Chinese censors bar domestic media from reporting independently on sensitive stories, such as the case of Hu Jia. Yet the restriction has affected Judy not at all: she simply shifted her information-gathering from domestic sources to foreign ones, without fear of monitoring or punishment. Articles about censorship and intimidation (as Newsweek reported a few weeks ago in "Repression 2.0") lead some outsiders to imagine access on the mainland is entirely hindered. But Judy is exasperated by that assumption. “All university students know how to get to Wikipedia and BBC [websites]—it’s easy!”
Case in point: my own online research skills have improved thanks to my students’ advice. It was my student Michael, of Hangzhou in Zhejiang Province, who first showed me how to use the proxy service Anonymouse to access blocked websites inside China. He also keeps me abreast of critical bloggers newly in vogue among Chinese Web users.
A Chongqing native whose studies have been funded by merit scholarships since middle school, Sally consistently probes and questions reports in all media, regardless of its provenance. However, when she first read through The New York Times’ reporting on the Three Gorges Dam (part of its award-winning “Choking on Growth” series) near her hometown, she conceded the existence of the environmental and social disasters blamed upon the Chinese government. As she puts it, “Our papers never talk about these problems, even though everyone living there knows about them.”
Like Sally, Ellie maintains a skeptical position toward all media, Chinese and Western alike. “I realize that Chinese media is controlling. But I’ve been abroad, I’ve seen the Western press—and I realize both sides are unbalanced," says Ellie, who comes from the province of Inner Mongolia. On the question of the Olympic torch protests, she believes -- like most other Chinese with whom I’ve spoken -- that Tibetans and their supporters are using the Olympics as a platform to try to get their messages out, "so people will sympathize with [their cause].”

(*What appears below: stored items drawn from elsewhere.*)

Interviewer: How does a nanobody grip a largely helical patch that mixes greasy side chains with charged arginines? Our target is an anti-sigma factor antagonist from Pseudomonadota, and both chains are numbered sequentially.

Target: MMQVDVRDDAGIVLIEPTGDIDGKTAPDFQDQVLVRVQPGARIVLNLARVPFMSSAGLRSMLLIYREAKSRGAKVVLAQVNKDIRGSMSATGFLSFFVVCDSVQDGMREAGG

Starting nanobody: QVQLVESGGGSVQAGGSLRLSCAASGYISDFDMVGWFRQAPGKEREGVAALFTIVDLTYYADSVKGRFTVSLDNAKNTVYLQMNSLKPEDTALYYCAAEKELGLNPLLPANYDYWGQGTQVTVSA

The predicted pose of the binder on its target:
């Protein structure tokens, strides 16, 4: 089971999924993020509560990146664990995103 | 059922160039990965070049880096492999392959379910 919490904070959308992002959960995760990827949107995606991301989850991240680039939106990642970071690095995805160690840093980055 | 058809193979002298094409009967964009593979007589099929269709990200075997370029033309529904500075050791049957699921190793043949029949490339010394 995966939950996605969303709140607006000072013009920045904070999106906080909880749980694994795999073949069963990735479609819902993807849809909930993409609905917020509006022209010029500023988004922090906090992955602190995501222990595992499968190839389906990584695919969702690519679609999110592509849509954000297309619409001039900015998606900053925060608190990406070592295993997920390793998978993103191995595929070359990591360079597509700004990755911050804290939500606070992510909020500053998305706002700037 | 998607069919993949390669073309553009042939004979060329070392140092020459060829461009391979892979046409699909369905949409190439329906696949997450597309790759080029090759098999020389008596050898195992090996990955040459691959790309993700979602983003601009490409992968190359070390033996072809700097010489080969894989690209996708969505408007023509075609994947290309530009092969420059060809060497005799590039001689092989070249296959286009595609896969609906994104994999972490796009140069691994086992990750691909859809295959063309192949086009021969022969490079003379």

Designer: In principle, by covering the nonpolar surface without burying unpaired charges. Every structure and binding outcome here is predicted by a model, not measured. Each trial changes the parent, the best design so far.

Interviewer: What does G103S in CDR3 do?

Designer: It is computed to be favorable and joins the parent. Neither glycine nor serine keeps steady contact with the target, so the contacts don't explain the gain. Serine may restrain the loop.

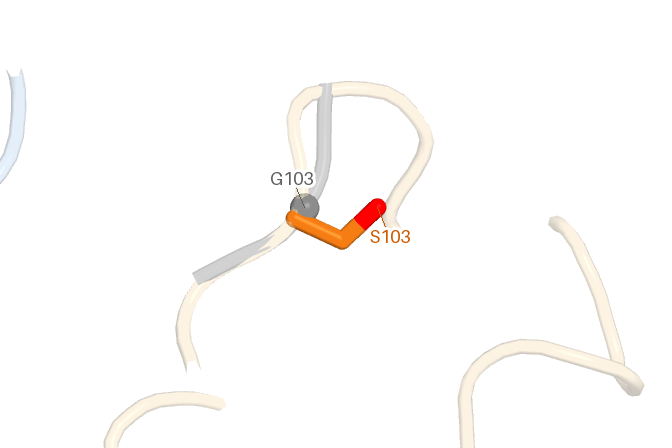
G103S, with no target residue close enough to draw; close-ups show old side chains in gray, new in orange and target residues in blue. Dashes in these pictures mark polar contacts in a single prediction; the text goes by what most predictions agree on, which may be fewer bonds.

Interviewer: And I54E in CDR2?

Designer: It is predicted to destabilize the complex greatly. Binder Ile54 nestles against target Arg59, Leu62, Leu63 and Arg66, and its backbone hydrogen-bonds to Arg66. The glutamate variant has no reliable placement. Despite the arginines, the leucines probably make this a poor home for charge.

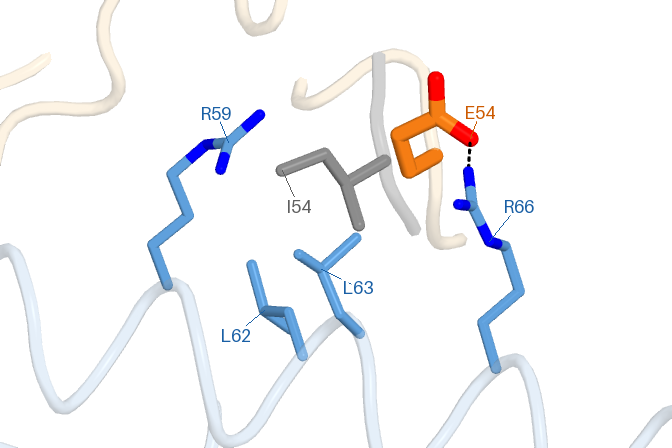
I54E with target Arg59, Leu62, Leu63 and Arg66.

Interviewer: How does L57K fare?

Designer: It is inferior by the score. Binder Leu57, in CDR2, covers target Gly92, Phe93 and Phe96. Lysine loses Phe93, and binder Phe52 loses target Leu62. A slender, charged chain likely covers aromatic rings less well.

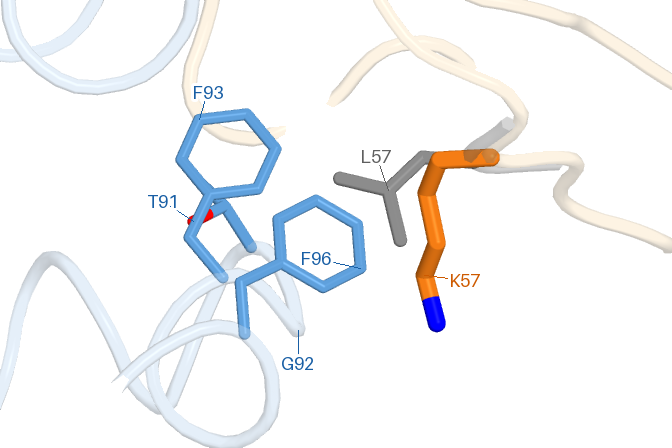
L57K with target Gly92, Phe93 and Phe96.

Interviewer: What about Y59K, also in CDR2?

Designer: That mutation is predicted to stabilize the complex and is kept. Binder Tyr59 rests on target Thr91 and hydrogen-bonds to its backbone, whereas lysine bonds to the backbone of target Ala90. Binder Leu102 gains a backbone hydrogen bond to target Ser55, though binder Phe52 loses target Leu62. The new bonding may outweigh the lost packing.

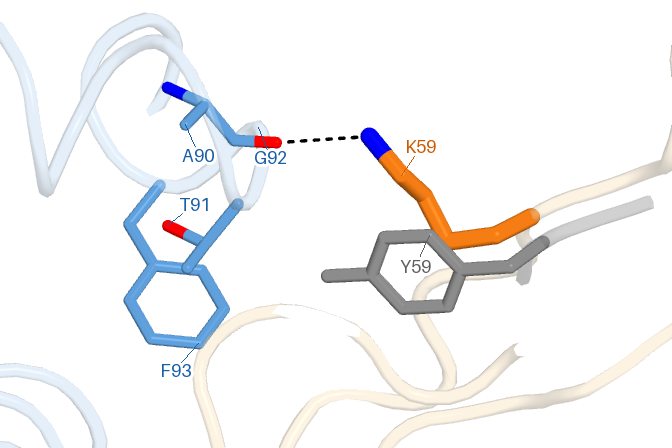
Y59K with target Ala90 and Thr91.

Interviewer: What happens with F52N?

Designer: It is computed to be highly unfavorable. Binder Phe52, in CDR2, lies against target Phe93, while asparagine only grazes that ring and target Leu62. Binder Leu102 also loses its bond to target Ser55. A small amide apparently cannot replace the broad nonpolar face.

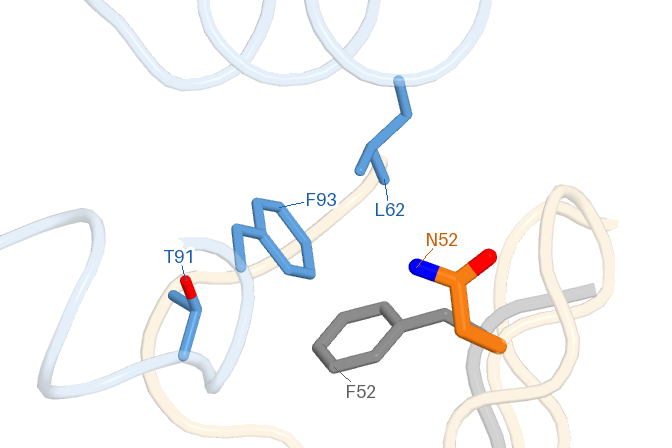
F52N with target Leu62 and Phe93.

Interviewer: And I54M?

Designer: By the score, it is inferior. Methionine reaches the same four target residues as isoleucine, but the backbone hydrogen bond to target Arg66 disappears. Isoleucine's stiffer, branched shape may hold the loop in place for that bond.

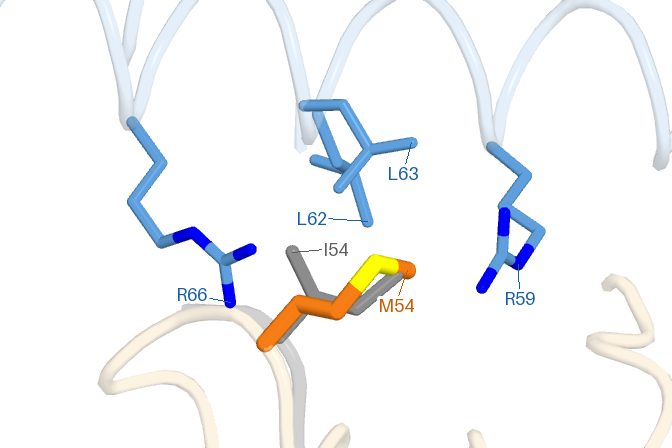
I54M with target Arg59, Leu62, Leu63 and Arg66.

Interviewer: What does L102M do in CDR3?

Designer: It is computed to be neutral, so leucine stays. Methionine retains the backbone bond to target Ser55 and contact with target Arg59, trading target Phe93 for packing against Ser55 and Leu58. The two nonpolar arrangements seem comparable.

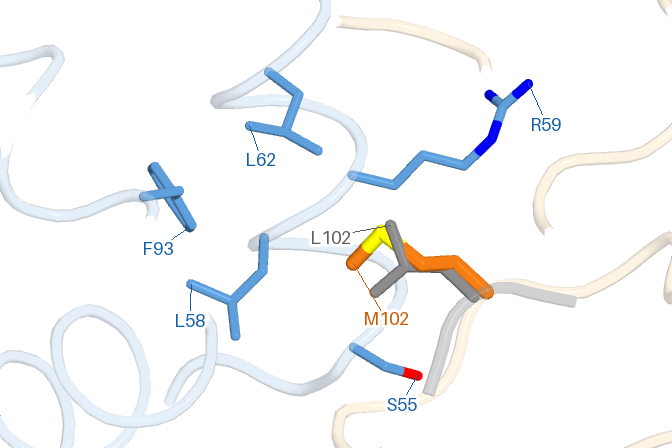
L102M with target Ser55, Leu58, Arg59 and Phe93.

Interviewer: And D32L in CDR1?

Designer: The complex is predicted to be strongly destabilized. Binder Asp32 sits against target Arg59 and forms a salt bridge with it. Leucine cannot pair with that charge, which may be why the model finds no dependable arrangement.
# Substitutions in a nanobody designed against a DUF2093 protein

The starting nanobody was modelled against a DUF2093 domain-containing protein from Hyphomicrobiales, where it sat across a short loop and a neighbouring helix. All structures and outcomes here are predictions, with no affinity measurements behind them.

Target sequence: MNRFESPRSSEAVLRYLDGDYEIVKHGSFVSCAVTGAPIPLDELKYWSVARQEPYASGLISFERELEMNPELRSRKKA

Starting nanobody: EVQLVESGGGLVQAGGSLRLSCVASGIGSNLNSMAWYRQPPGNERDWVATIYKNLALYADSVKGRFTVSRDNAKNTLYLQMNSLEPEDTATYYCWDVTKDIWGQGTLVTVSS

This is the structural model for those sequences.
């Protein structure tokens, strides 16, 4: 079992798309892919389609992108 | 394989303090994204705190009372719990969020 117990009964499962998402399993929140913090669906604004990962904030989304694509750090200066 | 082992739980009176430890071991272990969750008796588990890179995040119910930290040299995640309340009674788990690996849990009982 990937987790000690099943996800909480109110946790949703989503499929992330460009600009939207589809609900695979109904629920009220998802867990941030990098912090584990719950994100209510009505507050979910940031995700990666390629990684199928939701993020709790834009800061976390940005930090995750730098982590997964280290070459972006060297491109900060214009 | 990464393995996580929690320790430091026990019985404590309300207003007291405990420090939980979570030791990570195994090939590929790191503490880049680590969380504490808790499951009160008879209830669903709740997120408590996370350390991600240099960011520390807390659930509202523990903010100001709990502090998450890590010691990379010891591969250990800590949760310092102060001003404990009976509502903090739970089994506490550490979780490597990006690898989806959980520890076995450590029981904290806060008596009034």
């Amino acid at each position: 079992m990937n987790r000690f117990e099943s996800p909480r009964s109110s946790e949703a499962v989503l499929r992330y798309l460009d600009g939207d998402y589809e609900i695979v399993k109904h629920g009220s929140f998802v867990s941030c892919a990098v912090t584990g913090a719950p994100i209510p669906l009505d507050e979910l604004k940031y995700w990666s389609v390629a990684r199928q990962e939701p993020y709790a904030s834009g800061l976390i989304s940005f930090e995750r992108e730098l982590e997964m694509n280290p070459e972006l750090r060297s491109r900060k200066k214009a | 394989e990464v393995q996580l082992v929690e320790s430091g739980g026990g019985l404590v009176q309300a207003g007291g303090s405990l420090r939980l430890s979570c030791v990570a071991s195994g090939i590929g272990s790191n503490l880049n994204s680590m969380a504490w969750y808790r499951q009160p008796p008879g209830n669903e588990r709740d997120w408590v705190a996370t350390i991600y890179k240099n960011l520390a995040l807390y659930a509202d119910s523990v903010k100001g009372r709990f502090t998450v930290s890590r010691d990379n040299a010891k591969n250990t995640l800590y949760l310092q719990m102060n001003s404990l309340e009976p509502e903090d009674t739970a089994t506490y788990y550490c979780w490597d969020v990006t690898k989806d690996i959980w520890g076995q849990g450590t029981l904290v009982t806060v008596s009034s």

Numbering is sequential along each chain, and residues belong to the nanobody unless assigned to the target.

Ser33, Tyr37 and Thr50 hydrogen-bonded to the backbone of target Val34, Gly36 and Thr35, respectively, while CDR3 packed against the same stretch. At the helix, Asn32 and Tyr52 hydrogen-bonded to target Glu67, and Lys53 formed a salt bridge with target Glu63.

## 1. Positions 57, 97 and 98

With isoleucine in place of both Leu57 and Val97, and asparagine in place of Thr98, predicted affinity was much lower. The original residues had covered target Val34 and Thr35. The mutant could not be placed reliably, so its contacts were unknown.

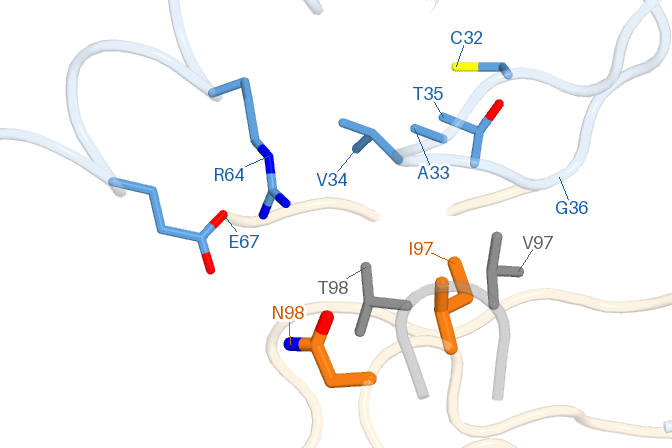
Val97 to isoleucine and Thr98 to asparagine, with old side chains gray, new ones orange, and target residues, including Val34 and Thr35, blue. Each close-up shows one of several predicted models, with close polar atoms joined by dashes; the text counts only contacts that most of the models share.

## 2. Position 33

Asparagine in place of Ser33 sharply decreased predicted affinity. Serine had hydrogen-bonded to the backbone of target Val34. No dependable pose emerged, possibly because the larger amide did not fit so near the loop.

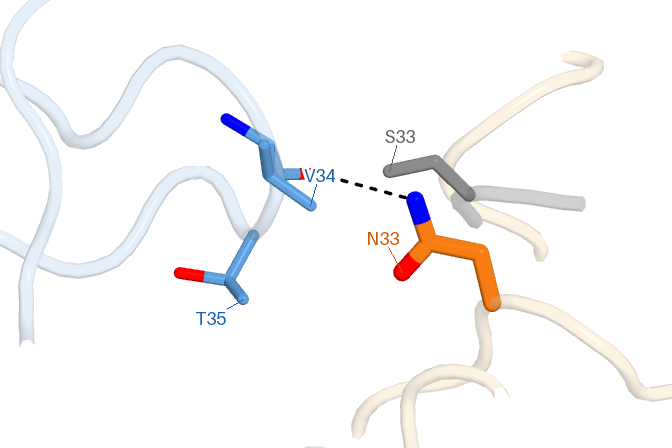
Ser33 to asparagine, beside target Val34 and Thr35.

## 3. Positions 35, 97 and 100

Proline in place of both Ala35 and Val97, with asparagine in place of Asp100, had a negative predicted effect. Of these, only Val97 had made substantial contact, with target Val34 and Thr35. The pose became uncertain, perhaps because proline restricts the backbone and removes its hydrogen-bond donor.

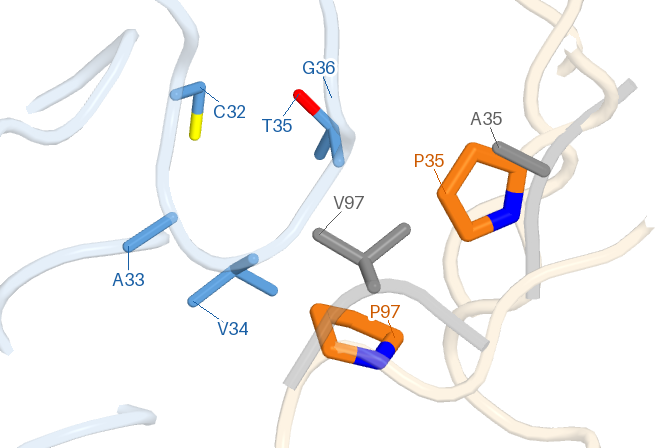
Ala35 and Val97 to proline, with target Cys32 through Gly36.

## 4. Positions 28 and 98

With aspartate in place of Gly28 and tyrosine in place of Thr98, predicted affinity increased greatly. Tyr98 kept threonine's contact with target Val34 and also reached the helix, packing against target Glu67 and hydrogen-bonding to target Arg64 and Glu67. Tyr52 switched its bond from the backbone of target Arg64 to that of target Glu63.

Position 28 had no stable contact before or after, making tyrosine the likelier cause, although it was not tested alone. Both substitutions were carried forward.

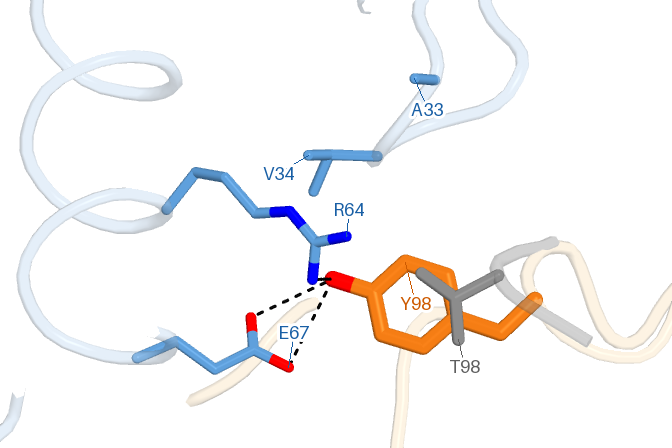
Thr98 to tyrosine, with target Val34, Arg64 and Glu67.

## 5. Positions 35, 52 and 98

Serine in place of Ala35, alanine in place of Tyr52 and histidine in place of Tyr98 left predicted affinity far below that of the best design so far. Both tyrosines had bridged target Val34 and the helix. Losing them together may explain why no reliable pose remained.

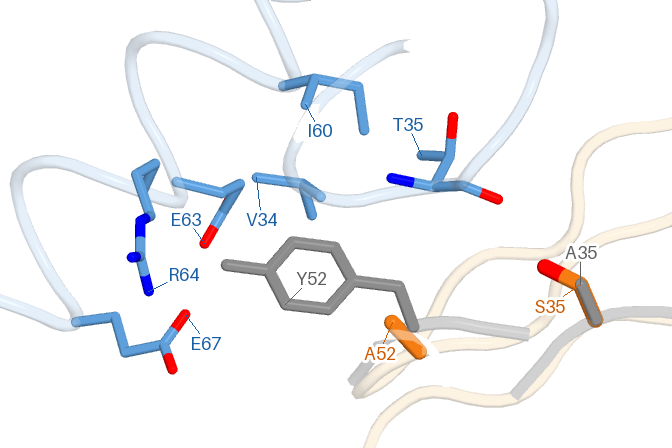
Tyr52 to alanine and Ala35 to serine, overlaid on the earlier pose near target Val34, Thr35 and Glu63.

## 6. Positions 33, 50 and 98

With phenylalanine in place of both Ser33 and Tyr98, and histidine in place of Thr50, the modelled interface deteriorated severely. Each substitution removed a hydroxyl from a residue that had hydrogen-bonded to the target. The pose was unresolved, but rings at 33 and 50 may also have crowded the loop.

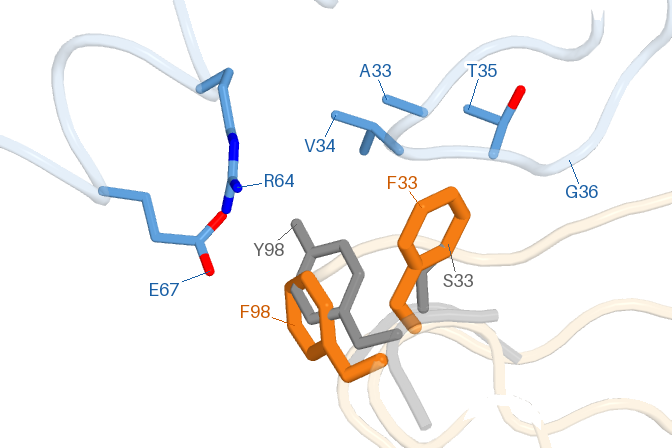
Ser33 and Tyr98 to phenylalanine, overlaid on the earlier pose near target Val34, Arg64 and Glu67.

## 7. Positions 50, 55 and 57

This is a very charitable interpretation of the situation, compared with the many strident opinions from other Chinese youth I’ve personally encountered. Many of Alyssa’s friends, all of whom focus on studyling foreign languages in hopes of one day studying abroad, are so outraged with foreign press portrayals of China they're considering skipping their study-abroad plans. Several Chinese friends of mine admit they feel a new pressure to demonstrate their patriotism—hence the popular MSN outgoing message of a red heart next to “Zhongguo” (China) making the rounds.
Almost all those I interviewed feel China is being targeted unfairly. Their explanation? Western nations cast China in a negative light because they're jealous of Beijing's growth and success. Since most of those I spoke have never been outside China to experience a free press and a vibrant civil society first-hand, it is perhaps understandable that they fail to grasp the role of an independent media. As a result, they can only explain Westerners’ motivations for protesting “because that’s what their media tells them to do,” says Anna.
What's important here is the co-existence of diverse and dynamic opinions—and a rich, patchwork at that. These students are actively digging through sources, seeking reliable information to help them make up their minds. In the process, they’re coming up against new ideas and learning to be critical consumers of information.
All of which runs counter to the notion espoused by James Fallows that China’s “Great Firewall” makes “the quest for information just enough of a nuisance that people generally won’t bother.” If my chats with these university students are any indication, the quieter and more thoughtful repercussions of recent headlines may affect more young Chinese minds than we realize.
*English names have been used to protect students' identities; if their comments are not kept anonymous they might experience punishment or retaliation, given the sensitivity of some of the topics discussed.